The state-run steelmaker’s profits sharply missed market estimates for the second successive quarter, but the firm is bullish on increased demand and stable steel prices looking forward, despite a gloomy global scenario.
SAIL chairman C.S. Verma. Photo: Bloomberg.
“There is definitely going to be a rise in demand in the second half (of this fiscal year),” SAIL chairman C.S. Verma told reporters after the results announcement.
“Steel prices have globally come down. They have been relatively stable in India...I don’t foresee a further dip in steel prices.”
Steel demand in India is rising at close to double digits, but outlook for steelmakers across Asia is mixed as firms feel the strain an uncertain global economy and slowing demand in China, the world’s biggest consumer of the alloy.
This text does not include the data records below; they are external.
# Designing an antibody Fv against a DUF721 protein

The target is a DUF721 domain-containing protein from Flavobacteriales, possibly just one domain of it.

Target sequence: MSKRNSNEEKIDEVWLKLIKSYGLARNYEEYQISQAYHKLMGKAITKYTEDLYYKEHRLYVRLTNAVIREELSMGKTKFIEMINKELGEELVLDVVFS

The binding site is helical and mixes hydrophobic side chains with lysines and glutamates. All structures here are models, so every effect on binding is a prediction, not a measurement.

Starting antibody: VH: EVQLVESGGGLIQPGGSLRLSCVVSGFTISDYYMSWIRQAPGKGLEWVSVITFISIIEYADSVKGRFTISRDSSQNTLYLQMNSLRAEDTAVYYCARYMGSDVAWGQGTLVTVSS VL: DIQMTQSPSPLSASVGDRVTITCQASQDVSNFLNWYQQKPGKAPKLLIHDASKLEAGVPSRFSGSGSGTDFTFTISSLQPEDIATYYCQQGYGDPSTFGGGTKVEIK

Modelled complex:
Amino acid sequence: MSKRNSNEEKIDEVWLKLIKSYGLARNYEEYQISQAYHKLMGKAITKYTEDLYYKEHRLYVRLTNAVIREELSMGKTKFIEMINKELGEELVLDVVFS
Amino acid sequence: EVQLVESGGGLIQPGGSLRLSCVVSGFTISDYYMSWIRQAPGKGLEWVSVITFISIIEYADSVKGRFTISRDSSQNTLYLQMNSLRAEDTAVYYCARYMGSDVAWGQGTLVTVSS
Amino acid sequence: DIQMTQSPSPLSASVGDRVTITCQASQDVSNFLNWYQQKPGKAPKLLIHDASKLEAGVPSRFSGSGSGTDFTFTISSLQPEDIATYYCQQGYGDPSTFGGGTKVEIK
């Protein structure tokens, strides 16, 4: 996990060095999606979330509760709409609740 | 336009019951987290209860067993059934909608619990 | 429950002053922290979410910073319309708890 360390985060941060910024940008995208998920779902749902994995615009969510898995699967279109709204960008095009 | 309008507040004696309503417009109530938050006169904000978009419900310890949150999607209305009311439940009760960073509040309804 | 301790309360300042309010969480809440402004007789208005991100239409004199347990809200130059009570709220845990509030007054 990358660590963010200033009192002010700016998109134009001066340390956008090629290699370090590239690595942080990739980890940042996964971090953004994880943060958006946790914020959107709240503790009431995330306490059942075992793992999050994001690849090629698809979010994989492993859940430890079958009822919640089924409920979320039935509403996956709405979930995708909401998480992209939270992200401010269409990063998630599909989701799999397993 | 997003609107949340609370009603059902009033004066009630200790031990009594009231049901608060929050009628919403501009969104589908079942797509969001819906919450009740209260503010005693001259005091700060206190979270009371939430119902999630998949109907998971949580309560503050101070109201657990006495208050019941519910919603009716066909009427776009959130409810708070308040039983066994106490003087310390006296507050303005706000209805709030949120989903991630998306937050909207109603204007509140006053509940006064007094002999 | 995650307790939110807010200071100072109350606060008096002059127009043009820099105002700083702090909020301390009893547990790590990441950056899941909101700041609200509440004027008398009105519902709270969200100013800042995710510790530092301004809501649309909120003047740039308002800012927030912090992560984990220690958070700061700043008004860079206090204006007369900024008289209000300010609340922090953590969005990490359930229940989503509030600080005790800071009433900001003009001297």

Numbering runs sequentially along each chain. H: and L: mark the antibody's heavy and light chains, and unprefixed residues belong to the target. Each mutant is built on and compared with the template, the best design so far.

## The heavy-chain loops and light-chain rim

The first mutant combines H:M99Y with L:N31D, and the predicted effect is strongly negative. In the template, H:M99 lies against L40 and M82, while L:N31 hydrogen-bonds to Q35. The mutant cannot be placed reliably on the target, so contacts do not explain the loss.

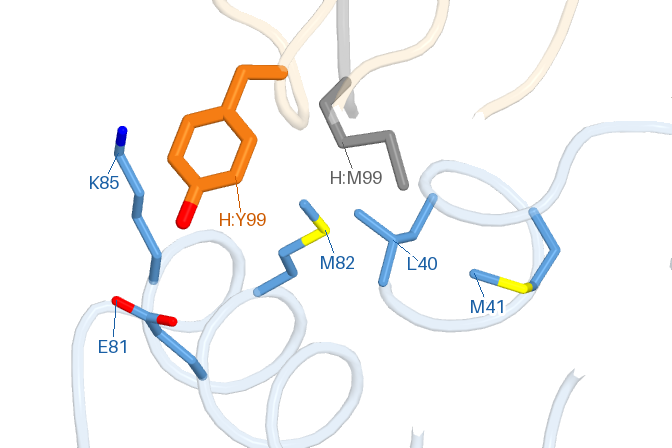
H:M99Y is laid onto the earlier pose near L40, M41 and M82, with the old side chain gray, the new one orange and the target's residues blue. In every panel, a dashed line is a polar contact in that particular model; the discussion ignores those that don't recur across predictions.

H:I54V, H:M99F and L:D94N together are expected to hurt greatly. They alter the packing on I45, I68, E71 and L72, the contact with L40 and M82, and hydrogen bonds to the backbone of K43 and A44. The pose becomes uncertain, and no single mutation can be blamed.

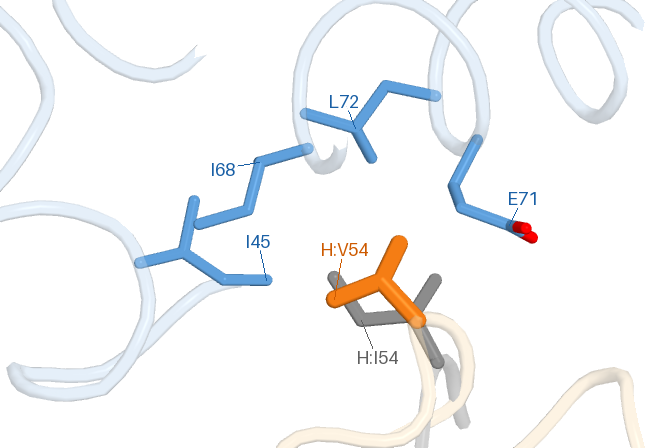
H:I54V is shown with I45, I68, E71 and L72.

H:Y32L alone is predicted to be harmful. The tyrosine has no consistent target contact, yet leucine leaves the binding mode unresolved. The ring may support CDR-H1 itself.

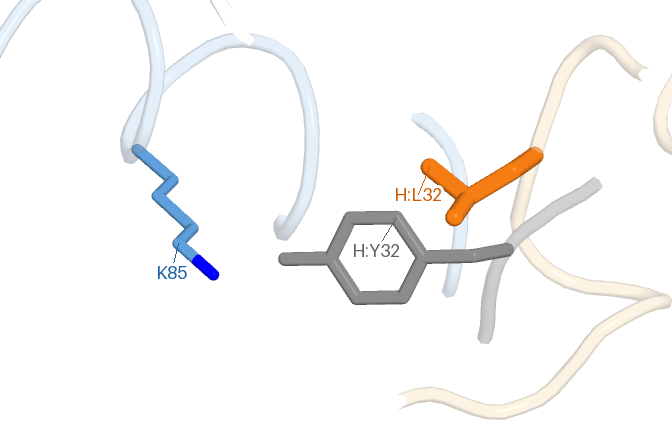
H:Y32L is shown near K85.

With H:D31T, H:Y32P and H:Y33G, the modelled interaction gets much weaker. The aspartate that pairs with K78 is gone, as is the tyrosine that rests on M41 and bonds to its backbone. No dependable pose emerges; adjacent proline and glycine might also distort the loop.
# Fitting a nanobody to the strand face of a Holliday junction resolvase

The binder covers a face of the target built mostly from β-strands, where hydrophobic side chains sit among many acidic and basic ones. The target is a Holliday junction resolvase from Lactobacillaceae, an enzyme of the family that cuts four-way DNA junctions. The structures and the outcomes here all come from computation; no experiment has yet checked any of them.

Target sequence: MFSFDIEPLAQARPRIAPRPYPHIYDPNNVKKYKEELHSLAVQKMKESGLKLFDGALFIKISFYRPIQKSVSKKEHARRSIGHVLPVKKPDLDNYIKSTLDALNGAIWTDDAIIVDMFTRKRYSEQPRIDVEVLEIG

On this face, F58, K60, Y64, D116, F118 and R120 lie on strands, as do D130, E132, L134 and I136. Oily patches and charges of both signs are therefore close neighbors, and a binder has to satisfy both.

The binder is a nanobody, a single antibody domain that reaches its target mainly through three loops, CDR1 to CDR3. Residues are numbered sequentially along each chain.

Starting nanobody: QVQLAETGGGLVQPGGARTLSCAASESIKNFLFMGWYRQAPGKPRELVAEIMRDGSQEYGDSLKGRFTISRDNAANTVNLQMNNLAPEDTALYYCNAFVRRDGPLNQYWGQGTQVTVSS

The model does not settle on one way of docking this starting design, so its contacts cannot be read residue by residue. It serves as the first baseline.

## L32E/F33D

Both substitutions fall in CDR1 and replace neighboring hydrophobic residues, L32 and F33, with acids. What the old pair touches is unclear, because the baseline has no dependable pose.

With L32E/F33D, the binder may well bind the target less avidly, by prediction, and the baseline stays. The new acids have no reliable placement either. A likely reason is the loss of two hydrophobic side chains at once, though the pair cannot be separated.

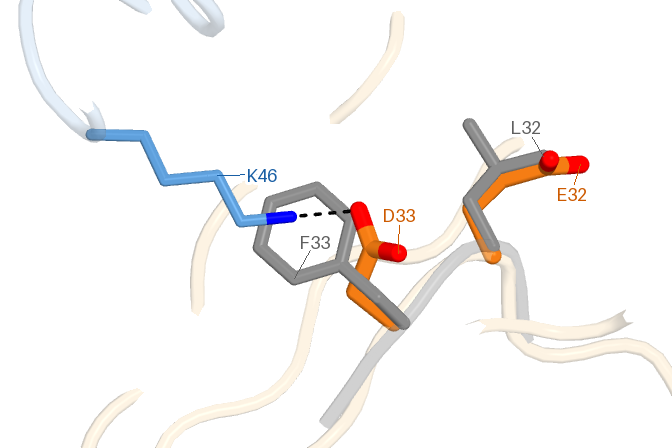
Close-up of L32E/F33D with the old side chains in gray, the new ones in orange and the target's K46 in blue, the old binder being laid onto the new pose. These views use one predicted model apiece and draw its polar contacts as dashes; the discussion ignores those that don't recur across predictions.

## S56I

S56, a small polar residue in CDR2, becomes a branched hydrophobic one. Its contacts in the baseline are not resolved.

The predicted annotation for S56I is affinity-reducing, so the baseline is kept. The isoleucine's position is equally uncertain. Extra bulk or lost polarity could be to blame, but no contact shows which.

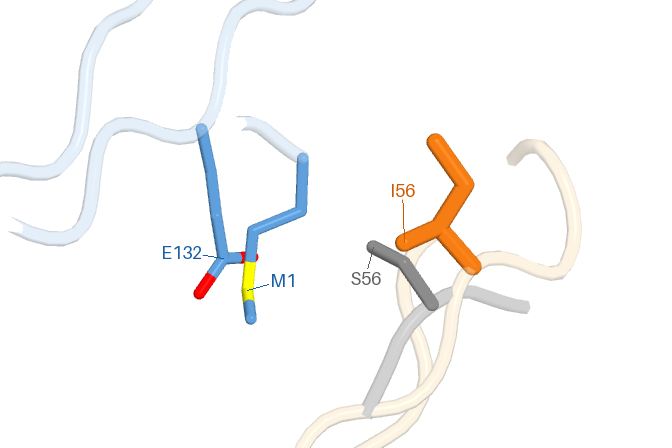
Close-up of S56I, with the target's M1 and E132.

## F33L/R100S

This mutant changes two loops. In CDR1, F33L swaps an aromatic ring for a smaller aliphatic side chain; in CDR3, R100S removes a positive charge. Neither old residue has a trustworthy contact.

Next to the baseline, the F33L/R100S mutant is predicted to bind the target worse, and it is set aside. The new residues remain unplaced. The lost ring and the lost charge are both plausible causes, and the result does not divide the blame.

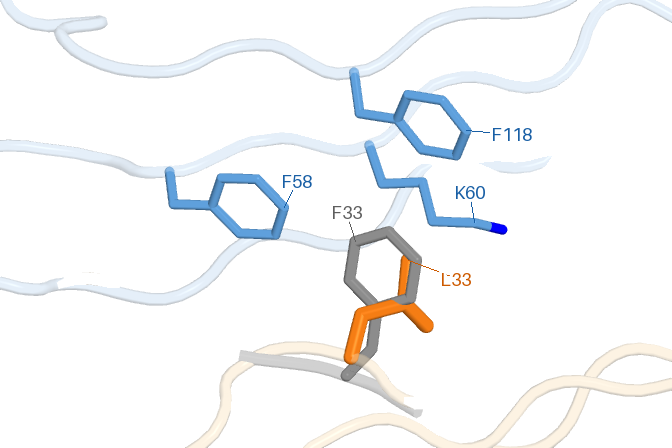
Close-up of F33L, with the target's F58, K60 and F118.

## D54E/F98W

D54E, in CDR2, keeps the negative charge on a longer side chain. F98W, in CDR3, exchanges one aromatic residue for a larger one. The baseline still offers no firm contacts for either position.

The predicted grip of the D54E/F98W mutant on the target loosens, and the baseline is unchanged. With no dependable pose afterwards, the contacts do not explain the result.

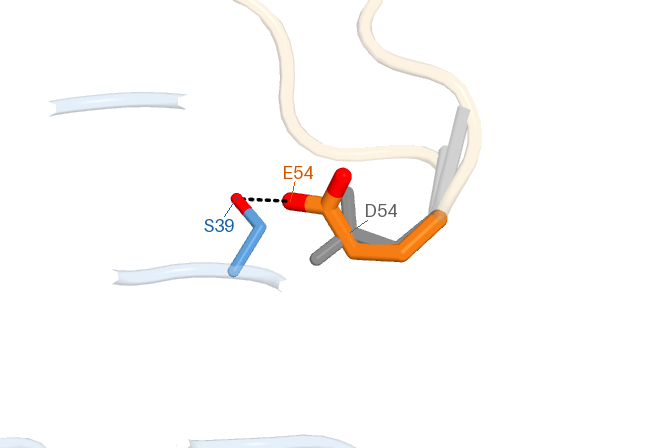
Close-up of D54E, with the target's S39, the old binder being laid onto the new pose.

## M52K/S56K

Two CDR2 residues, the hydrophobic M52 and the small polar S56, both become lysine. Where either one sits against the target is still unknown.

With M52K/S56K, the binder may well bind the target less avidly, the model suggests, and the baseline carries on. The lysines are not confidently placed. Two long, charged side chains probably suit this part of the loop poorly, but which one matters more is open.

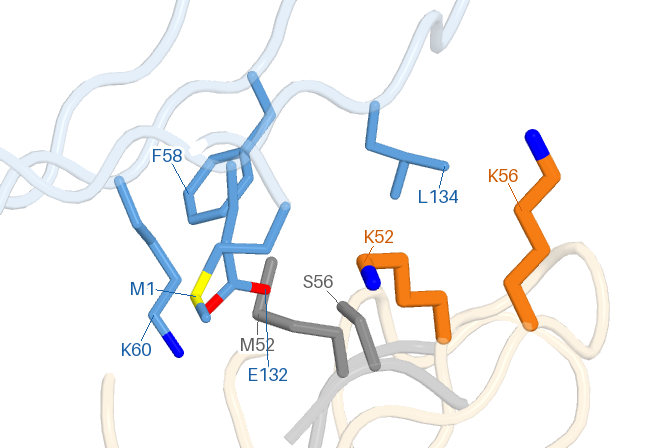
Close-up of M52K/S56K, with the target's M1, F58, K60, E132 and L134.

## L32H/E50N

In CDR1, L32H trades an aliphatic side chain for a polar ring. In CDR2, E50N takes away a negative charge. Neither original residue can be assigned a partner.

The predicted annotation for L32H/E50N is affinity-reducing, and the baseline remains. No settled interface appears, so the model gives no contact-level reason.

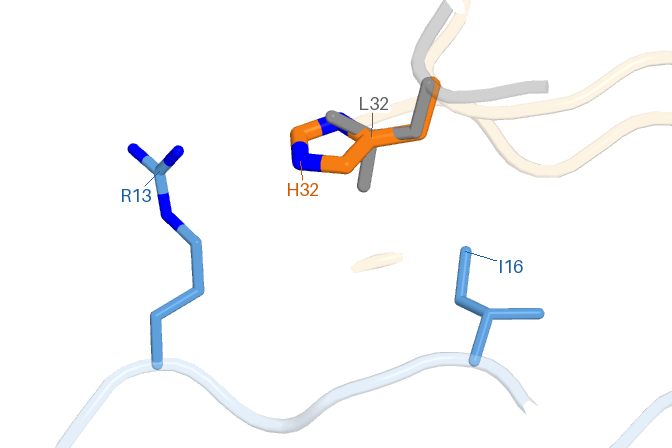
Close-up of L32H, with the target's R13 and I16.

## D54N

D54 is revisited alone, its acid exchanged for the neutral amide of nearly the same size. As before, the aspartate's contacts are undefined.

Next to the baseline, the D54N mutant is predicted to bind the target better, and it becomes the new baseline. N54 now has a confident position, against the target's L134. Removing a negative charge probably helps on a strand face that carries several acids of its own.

Japan’s two biggest steelmakers Nippon Steel Corp and JFE Holdings Inc slashed their profit outlook last week and POSCO, the world’s third-biggest steelmaker cut its 2011 investment plan.
Last month, forecaster World Steel Dynamics pared its production outlook for 2011 to 1.520 billion tonnes, from a previous forecast of 1.535 billion tonnes.
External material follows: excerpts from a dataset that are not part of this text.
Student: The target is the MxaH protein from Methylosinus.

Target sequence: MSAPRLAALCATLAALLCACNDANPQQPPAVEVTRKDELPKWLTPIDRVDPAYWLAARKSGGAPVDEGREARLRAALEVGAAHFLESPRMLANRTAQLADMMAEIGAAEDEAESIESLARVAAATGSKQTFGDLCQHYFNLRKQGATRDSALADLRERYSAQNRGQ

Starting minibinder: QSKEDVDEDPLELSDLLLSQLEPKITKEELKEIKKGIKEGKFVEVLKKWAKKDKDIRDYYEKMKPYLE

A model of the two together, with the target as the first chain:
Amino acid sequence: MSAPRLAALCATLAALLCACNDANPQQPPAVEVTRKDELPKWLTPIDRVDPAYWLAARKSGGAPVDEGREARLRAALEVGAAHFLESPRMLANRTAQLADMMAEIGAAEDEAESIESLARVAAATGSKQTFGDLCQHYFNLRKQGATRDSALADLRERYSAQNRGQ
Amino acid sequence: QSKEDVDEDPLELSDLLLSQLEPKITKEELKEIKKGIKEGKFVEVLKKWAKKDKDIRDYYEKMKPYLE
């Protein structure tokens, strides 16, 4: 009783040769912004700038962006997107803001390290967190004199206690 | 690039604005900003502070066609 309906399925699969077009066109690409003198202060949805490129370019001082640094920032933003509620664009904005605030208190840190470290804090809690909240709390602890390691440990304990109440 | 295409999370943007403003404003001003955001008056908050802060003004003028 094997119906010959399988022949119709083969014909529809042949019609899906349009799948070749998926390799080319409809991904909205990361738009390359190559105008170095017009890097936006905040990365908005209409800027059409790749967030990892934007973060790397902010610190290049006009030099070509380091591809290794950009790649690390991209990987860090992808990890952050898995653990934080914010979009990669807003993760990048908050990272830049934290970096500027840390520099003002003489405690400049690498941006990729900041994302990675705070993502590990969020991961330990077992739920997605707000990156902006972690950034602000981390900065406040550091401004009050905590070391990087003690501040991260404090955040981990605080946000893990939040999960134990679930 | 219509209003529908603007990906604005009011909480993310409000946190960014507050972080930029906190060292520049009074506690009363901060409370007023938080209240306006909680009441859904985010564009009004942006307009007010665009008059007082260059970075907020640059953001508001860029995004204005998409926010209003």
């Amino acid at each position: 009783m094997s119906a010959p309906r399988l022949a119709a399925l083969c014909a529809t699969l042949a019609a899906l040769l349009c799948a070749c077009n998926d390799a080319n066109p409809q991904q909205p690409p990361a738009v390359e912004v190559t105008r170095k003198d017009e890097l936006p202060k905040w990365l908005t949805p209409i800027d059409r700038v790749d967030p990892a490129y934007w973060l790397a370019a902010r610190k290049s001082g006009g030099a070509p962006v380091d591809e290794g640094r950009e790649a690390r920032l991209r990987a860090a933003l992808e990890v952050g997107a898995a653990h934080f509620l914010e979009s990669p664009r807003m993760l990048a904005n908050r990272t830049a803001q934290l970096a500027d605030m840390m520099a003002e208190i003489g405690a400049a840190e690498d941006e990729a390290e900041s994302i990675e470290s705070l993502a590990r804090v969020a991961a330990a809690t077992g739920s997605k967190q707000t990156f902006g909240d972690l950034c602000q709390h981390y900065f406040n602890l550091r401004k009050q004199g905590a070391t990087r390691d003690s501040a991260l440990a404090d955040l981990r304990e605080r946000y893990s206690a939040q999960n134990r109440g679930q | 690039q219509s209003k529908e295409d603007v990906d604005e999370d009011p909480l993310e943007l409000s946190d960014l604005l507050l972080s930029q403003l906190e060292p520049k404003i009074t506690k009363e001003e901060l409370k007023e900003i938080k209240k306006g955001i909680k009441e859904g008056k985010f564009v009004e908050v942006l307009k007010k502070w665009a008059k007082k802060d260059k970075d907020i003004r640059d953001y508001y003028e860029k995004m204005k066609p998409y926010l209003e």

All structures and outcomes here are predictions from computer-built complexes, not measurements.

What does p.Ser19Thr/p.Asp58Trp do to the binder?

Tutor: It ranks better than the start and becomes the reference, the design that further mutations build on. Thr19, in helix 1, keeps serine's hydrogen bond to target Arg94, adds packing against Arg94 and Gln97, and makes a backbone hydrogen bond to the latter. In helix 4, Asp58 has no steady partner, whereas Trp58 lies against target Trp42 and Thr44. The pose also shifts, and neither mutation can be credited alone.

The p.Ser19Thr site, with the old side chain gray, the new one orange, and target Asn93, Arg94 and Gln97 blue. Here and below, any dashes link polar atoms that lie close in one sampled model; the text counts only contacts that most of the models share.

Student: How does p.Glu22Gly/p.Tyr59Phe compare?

SAIL said it spent Rs 5,608 crore ($1.14 billion) on raw materials during the quarter, a rise of 7.29 billion from a year ago, mostly on account of higher imported coal costs.
SAIL imports 75% of its coking coal requirement and a significant portion of that is from Australia.
India holds 10% of the world’s coal reserves but local supplies are falling short of demand as the country builds more power plants, and as domestic projects run into environmental and land acquisition delays.
Indian firms have spent $10 billion this year on overseas mines. The country’s aluminium-to-cement Aditya Birla Group is considering bidding for Australia’s New Hope Corp, a $5 billion coal mine, sources said this week.
SAIL said its net profit in July-September, its fiscal second quarter, fell to Rs 495 crore ($100.6 million) from Rs 1,060 crore a year ago. Net sales rose 3.6% to Rs 10,980 crore.
A Reuters poll of 10 brokerages had estimated net profit for the quarter at Rs 860 crore on net sales of Rs 11,270 crore.
A stronger dollar resulted in a notional loss of Rs 509 crore ($118.7 million) during the quarter, the company said in a statement.
SAIL, with annual capacity of about 15 million tonnes, is the largest steel producer in India, but lags Tata Steel’s global capacity of about 28 million tonnes.
The steelmaker plans to spend just under $3 billion in the current fiscal year ending March on capacity expansion projects as part of a programme to swell total capacity at its five integrated plants to 21.4 million tonnes by March 2013.
The impact of higher costs was partially offset by higher sales volumes, and an increase in net sales realisation to Rs 36,230 ($737) per tonne during the three months to 30 September from Rs 31,320 a year previously, Verma said.
SAIL shares closed down 2.7% to Rs 109.75 on Thursday, having recovered from a fall of 4.8% after the results, in Mumbai market that ended up 0.1%.
The stock, valued by the market at $9.4 billion, has declined 39.9% so far in 2011, compared with a roughly 15% fall in the main stock index.